The Shanghai government is reportedly taking an initiative, called “Qualified Domestic Limited Partner” (QDLP), whose key feature is to do away with the cap on foreign ownership. Instead, it would allow foreign asset managers, hedge funds in particular, to set up wholly owned subsidiaries in China to raise RMB funds through private placement for investment in overseas capital markets. Like QDII, it is contemplated that foreign asset managers that have obtained the QDLP qualification would be able to convert the RMB capital raised into foreign currency for investment in overseas markets, subject to a foreign exchange quota to be granted by SAFE.
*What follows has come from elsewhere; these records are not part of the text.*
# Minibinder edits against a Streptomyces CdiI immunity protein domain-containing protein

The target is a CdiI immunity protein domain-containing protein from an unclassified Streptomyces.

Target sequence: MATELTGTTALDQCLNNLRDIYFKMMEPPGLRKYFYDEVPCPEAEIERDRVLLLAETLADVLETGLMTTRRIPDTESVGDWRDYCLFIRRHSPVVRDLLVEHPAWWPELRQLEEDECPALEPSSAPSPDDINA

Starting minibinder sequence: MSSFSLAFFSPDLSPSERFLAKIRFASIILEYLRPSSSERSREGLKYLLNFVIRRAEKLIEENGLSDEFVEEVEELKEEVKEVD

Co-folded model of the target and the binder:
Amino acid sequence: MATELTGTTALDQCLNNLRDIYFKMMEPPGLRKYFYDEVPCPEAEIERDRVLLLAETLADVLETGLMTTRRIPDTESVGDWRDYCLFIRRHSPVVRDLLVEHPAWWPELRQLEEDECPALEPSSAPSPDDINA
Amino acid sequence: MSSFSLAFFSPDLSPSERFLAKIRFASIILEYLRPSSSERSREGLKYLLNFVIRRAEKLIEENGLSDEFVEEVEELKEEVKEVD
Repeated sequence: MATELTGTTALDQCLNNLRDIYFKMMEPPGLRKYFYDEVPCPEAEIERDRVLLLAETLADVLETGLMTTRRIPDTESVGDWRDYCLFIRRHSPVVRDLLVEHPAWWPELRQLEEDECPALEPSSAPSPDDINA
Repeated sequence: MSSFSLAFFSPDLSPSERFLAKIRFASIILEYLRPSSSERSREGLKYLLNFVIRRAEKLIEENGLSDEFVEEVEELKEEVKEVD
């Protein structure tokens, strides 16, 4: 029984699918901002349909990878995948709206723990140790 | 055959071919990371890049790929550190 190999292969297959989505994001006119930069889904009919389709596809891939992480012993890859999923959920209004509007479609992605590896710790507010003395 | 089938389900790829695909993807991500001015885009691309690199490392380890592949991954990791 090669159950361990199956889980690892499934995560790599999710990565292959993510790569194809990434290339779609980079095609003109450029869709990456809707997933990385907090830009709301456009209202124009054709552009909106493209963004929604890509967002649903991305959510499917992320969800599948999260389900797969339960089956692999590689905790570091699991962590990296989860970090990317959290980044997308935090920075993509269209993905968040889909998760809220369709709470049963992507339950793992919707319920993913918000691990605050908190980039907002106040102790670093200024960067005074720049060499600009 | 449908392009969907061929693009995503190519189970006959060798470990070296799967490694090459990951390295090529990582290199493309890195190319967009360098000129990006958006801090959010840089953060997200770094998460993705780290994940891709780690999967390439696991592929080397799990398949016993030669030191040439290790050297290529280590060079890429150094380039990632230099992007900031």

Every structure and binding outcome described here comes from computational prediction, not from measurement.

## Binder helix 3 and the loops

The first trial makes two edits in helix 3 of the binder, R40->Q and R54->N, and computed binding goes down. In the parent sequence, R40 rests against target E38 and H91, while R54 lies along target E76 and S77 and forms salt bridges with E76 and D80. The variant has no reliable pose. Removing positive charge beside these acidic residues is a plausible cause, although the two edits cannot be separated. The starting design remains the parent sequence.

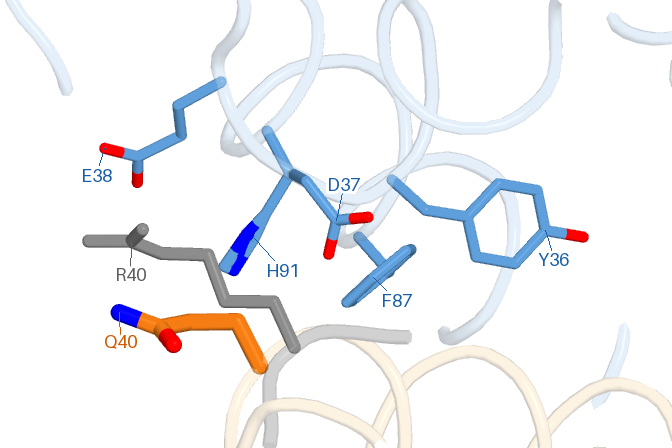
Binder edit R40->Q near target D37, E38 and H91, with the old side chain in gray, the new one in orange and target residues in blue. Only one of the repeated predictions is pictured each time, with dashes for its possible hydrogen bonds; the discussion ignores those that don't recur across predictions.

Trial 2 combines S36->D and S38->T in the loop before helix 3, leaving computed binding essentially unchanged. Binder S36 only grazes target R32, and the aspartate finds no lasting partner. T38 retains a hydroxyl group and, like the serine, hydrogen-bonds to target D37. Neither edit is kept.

The QDLP initiative came on the heels of the implementation in recent years by the Shanghai government of its “Qualified Foreign Limited Partner” (QFLP) program that was aimed at encouraging foreign private equity fund managers to set up private equity funds in Shanghai for fund-raising and investment in China. One of the key attractions of the QFLP program was the possible “domestic” treatment of the funds formed there-under, which would help such funds bypass China’s foreign investment regulations when they make investments, if certain conditions are met.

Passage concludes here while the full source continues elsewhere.